Caloric use is largely a function of the basal metabolic rate, which is controlled by the net action of several hormones. Thyroid hormones set the basal metabolic rate by increasing carbohydrate, amino acid, and lipid uptake by cells. They increase oxygen consumption and heat production within the mitochondria. Thyroid hormones work in combination with growth hormone to stimulate normal growth and development in adolescents. An increase in serum thyroid hormones (as occurs in hyperthyroidism) causes increased caloric use and severe weight loss, whereas a decrease in thyroid hormones (as occurs in hypothyroidism) causes decreased caloric utilization and weight gain if dietary calories are not reduced.


Insulin is released by the beta cells of the pancreas to maintain blood glucose levels. Insulin has anabolic effects by mediating the intracellular movement of glucose, amino acids, and fatty acids. Insulin stimulates the conversion of these substances into storage products such as glycogen, triglycerides, and proteins. Obesity induces insulin resistance through various receptor and postreceptor mechanisms. Therefore, more insulin must be released to maintain normal blood glucose levels, which in turn cause more storage of triglycerides in adipocytes, worsening the obesity. Eventually this may lead to exhaustion or destruction of the beta cells and culminates in a diabetic state. This pathologic mechanism plays an important role in the obesity–diabetes connection.
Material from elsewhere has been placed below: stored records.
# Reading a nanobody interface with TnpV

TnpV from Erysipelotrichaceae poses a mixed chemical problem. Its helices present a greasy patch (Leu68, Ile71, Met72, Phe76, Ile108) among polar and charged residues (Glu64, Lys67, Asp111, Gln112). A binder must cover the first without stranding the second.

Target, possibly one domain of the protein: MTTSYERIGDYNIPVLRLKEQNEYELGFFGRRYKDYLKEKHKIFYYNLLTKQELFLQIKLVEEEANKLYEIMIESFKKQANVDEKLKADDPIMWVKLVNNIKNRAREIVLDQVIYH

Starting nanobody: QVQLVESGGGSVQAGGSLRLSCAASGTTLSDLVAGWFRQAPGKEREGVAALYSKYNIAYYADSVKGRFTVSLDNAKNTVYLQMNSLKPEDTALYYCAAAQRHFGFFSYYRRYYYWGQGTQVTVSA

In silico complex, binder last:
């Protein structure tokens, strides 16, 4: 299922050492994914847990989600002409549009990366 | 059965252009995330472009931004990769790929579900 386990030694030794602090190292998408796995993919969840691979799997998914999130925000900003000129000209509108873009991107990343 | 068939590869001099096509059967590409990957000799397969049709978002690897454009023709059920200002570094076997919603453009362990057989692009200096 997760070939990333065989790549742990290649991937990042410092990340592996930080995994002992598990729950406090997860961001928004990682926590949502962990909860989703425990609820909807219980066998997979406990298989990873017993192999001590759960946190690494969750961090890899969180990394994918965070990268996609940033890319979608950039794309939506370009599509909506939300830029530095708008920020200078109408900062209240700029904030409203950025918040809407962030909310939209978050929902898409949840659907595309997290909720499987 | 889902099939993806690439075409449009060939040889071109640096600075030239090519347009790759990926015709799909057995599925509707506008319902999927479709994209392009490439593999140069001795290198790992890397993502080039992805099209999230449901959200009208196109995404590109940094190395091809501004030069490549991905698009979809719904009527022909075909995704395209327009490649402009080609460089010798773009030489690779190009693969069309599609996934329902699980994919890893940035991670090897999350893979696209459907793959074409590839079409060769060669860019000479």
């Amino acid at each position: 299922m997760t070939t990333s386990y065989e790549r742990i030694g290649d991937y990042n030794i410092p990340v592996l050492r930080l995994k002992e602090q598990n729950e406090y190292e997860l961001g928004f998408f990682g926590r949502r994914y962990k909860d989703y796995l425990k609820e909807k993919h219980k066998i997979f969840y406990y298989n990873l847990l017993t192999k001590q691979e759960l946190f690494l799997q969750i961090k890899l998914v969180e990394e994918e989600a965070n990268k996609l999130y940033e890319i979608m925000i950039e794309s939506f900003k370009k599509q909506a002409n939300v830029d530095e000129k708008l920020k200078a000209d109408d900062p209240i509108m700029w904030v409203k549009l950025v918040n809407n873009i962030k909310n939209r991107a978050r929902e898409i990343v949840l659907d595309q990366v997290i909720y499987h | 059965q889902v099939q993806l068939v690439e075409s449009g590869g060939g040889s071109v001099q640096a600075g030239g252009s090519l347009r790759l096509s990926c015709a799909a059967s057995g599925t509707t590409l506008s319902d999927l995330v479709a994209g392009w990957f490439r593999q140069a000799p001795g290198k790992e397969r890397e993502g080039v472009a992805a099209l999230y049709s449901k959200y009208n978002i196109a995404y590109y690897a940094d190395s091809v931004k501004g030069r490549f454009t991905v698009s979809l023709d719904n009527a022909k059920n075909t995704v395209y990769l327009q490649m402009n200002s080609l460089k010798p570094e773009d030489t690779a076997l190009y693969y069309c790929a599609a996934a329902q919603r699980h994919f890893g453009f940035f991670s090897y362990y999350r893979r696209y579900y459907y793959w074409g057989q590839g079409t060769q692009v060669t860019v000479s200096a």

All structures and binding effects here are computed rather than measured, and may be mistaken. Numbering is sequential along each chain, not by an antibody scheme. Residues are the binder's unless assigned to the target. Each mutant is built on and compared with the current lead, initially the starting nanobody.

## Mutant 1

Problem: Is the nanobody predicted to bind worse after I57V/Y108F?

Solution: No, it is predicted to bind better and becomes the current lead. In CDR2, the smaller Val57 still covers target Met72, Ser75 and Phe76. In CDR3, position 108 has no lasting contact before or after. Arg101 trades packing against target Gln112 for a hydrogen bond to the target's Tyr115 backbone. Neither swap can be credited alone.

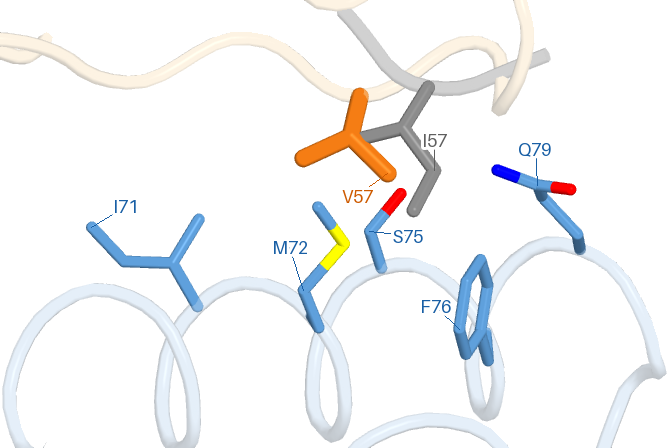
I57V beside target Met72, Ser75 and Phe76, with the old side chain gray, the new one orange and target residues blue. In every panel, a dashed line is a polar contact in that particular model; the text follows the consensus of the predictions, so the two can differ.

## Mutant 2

Glucocorticoids are important counterregulatory hormones to the actions of insulin. They stimulate gluconeogenesis and glycogen storage while causing protein catabolism and redistribution of fat into the liver and abdomen. Therefore, excessive glucocorticoids induce insulin resistance, muscle wasting, and hepatomegaly due to the accumulation of glycogen and fat. Catecholamines, glucagon, somatostatin, and growth hormones are also counterregulatory hormones that oppose insulin action.


Weight Loss


Weight loss is a physical condition that results from a negative caloric balance such as when metabolic utilization and excretion of essential nutrients exceed the supply. Weight loss does not necessarily imply malnutrition; however, in many disease states this is actually what occurs. When the nutritive deficiency is restricted to calories, stored fats may be lost, which may be desirable as in obesity. Weight loss may result from the loss of body fluids as in dehydration or from the elimination of ascites or edema. In this chapter, only weight loss due to undernutrition (calorie deficiency, protein deficiency, or both) will be discussed. The reader is referred to other chapters dealing with the problems of edema and ascites.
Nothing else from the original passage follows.